124 Mass. 162 | Mass. | 1878

Ames, J.

The bill of exceptions furnishes no reason to doubt that the assignment was made by the defendant in good faith, and that it fulfils all the conditions required by the statute to make it effectual against the claim of an attaching creditor, unless the error as to the signature is sufficient to defeat the purpose which the parties had in view. The defendant is a Frenchman unable to speak, write or understand our language, and, as he signed the instrument with his mark only, it may be inferred that he was not able to discover the mistake as to his name, upon inspection of the document. The person whom he em ployed to write it for him signed the name as he understood it on hearing it pronounced, and the defendant, by the act of affixing his mark and giving the paper so signed to the claimants, must be understood to have adopted the mistaken signature as his own. There is therefore no uncertainty as to the identity of the person making the assignment, or of the fund which he intended to assign. So far as it concerns the defendant and the claimants only, it was a valid assignment; and, if acknowledged and accepted by the trustee, it would be binding upon the trustee also. Gifford v. Rockett, 121 Mass. 431.

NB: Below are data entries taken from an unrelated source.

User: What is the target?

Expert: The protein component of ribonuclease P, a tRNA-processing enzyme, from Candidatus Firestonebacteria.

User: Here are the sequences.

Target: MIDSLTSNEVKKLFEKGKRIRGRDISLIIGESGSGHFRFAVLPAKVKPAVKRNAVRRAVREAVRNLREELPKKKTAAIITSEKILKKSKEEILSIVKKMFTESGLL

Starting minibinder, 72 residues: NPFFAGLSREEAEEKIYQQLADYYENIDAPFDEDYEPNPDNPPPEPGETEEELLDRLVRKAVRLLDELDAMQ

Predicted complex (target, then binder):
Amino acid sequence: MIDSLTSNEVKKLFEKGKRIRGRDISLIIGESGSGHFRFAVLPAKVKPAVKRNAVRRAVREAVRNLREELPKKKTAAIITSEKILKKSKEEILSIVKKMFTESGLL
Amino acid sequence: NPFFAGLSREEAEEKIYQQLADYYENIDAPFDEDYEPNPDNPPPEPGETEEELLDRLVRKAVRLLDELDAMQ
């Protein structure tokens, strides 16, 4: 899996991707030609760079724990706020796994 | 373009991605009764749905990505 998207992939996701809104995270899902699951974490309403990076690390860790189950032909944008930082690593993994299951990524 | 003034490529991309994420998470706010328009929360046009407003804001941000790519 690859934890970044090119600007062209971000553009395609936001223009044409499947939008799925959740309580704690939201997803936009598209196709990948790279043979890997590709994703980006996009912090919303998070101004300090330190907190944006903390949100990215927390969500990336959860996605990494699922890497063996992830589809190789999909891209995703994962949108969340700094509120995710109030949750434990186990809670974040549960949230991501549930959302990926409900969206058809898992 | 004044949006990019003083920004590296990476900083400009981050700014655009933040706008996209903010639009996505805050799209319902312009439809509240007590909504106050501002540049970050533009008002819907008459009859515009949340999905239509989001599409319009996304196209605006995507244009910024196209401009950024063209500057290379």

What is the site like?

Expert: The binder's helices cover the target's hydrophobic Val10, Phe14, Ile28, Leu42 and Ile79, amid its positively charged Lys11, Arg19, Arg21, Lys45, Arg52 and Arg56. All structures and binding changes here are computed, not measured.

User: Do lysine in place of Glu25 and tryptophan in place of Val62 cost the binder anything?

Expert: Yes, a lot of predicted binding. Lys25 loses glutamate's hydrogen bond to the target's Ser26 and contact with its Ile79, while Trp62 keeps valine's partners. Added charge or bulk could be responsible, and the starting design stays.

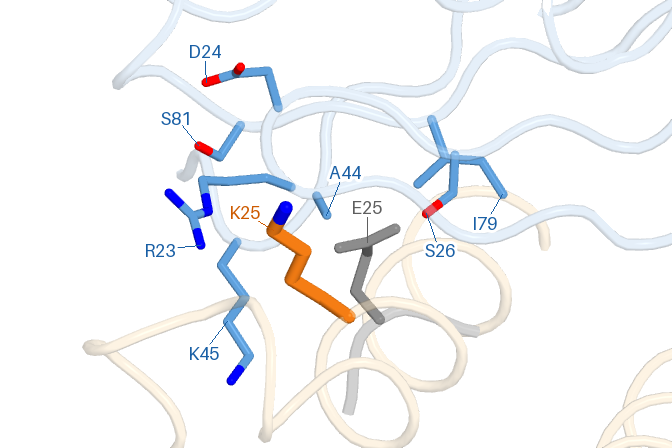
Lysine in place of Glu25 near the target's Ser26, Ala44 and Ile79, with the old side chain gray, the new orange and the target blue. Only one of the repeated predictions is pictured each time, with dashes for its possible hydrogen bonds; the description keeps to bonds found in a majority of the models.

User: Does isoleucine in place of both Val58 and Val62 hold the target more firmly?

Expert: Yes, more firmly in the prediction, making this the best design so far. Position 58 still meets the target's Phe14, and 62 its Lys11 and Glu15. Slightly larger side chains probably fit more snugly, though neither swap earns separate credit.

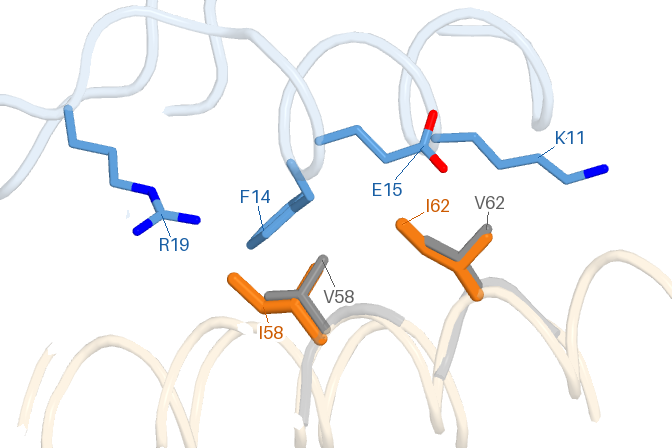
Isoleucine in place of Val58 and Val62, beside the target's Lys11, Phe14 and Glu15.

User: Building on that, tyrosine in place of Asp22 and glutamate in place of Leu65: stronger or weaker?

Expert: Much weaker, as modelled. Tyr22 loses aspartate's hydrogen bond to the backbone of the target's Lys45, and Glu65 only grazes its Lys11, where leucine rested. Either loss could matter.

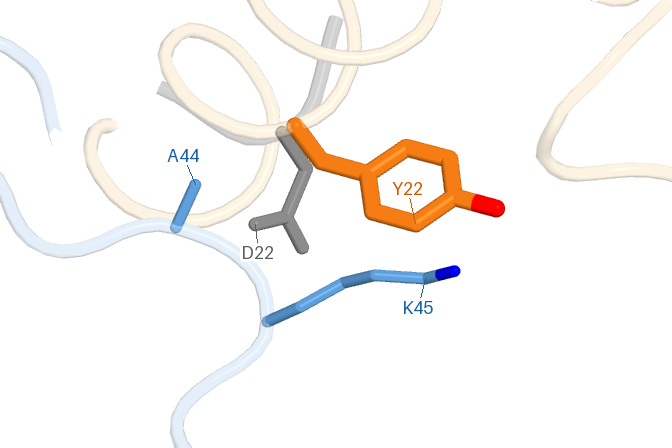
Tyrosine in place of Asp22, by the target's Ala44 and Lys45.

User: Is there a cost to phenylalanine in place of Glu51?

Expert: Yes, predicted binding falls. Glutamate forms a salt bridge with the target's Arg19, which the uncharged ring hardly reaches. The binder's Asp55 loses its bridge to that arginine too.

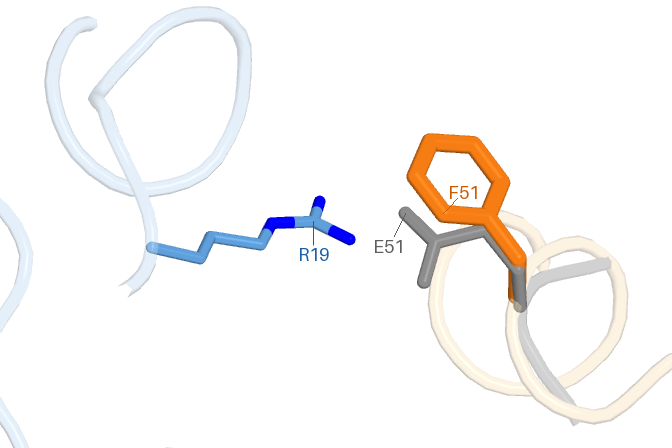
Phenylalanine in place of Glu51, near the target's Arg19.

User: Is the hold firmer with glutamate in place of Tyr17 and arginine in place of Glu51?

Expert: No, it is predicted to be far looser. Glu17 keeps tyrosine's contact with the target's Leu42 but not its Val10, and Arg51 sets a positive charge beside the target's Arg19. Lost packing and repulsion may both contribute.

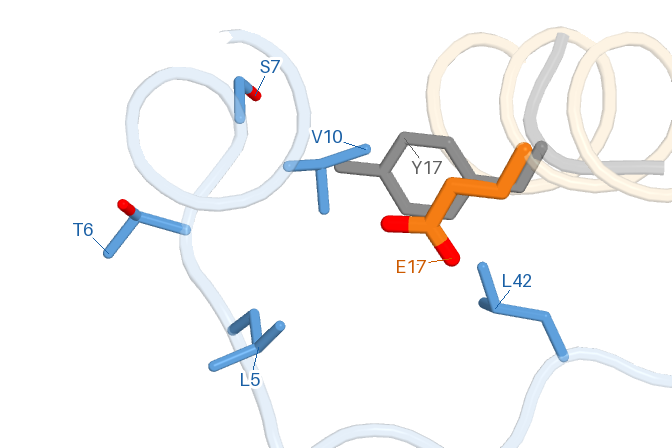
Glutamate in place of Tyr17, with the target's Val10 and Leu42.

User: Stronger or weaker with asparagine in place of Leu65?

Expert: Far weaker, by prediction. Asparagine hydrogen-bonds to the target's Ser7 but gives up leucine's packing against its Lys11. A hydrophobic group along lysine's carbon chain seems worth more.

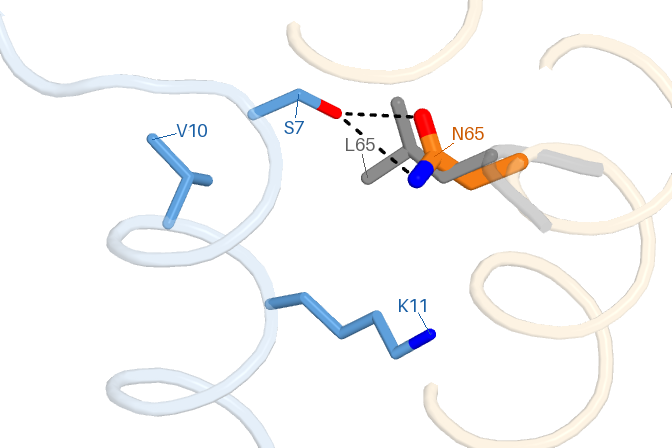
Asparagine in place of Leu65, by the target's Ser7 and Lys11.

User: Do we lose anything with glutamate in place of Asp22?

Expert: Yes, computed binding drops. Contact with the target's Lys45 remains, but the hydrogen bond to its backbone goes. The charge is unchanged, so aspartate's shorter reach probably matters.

It is true that, owing to the confusion and uncertainty as to the pronunciation and spelling of the defendant’s name, the registration of the assignment fails to give to his other creditors the notice which was intended to be provided for by the St. of 1865, c. 43, § 2. But it is not a case of the use of the name of another person, or of the fraudulent use of a fictitious name, or a dishonest attempt to conceal the fact that such an assignment had been made. On the contrary, it was a bond fide attempt to comply *165with the statute. As between the original parties, the claimants, the defendant and the trustee, there was no confusion as to identity, and no want of certainty, and the transaction was perfectly valid. If so, all that remained to make it valid against all other persons was that it should be recorded as prescribed by the statute above referred to. It cannot be said that the plain- ' tiff has been misled by anything that has happened, or that, in the conflicting claims of creditors, there is any special equity in his favor as compared with the claimants. It is not suggested that there is any other person living having the name that is subscribed to the assignment. Exceptions sustained.